1. Small benign sample (n=30 evaluated, 1 of 31 in bench skipped due to empty text). Wilson 95% CI on FPR is approximately [1.9%, 21.3%]. We stand behind the "5× FPR reduction vs v1" claim (statistically real) but not the precise "6.7%" figure as a tight estimate.
2. Single-seed training. Multi-seed retrains are deferred to v3.
3. Bench is a proxy. 175 curated scenarios do not span real-world Indian fraud diversity. Production performance will be lower.
4. One epoch over 619 templates. More data + more epochs are deferred to v3.
5. English-dominant training.
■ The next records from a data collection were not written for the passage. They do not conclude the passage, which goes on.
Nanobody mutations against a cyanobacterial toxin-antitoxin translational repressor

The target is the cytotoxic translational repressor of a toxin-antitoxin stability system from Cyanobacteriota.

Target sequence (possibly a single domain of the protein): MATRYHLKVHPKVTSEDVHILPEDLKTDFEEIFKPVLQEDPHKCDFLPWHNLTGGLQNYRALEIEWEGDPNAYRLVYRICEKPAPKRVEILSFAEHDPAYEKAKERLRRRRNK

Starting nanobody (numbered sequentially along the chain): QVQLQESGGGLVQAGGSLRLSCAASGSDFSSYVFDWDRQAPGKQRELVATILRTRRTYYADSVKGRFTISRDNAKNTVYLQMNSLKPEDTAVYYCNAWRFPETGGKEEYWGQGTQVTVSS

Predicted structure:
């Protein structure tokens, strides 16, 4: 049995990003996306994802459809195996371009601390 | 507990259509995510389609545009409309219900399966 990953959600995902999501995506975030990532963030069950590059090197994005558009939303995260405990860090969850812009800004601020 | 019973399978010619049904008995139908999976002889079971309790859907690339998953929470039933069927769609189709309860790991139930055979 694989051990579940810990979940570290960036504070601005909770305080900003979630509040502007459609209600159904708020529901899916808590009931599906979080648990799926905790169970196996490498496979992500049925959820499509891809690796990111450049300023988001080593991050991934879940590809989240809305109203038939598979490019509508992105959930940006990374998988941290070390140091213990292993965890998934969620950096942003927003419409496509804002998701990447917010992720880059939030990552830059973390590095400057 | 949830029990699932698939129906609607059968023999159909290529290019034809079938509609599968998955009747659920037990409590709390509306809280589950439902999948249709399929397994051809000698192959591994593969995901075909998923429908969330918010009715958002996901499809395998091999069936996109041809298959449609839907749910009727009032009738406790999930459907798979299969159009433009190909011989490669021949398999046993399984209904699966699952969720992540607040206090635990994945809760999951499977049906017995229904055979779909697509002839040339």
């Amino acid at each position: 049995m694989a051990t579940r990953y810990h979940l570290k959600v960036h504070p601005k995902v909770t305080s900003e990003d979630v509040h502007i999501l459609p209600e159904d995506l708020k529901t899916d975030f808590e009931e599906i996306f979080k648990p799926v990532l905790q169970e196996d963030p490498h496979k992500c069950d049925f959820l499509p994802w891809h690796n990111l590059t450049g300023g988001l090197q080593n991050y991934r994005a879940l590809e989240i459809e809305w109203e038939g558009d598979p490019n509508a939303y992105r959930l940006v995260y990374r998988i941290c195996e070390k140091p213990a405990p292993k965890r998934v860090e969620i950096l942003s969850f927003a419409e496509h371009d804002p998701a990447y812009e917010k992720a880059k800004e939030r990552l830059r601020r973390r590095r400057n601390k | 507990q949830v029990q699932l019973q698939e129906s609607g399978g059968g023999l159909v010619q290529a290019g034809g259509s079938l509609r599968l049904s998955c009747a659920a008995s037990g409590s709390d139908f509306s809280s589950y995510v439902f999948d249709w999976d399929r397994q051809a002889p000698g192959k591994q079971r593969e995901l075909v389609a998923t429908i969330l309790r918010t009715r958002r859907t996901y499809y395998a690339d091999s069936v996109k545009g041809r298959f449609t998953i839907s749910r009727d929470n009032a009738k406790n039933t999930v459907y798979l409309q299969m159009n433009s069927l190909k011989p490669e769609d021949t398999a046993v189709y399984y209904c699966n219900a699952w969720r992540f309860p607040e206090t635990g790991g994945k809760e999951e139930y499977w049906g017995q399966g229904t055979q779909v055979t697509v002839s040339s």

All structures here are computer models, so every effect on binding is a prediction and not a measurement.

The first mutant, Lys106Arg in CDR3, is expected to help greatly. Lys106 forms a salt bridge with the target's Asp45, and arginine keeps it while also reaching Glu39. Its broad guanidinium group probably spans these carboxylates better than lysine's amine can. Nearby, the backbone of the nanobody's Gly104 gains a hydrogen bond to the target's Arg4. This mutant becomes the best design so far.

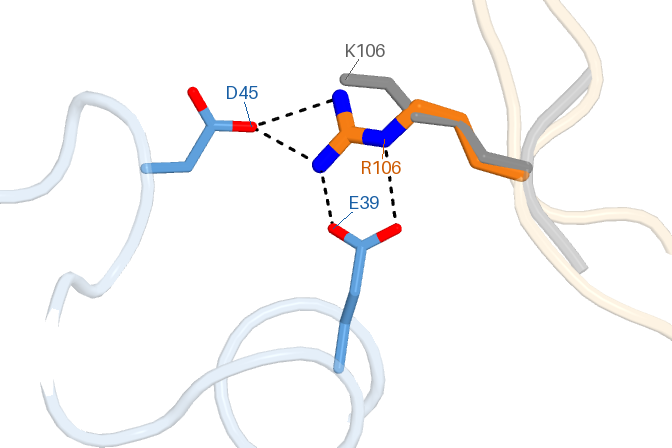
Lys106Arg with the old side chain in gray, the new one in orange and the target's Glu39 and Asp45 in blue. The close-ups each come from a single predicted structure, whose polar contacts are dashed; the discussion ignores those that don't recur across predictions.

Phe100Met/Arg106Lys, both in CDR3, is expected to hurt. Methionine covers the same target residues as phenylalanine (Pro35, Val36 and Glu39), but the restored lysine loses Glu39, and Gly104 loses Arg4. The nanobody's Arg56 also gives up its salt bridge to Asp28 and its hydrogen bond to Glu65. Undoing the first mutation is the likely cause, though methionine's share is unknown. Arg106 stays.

Multi-language detection numbers (Tamil, Telugu, etc.) require per-language eval — not yet measured at the time of writing.

See docs/RESPONSIBLE_USE.md for intended use and dual-use considerations.

Links

• GitHub: https://github.com/UjjwalPardeshi/Chakravyuh
• OpenEnv Space (live env): https://huggingface.co/spaces/ujjwalpardeshi/chakravyuh
• Bench dataset: https://huggingface.co/datasets/ujjwalpardeshi/chakravyuh-bench-v0 (release pending)
• Hackathon: Meta PyTorch OpenEnv Hackathon 2026, Bangalore

Citation

@software{pardeshi2026chakravyuh,
  title  = {Chakravyuh: A Multi-Agent RL Environment for Indian UPI Fraud Detection},
  author = {Pardeshi, Ujjwal},
  year   = {2026},
  url    = {https://github.com/UjjwalPardeshi/Chakravyuh}
}

License

MIT — see LICENSE in the source repo.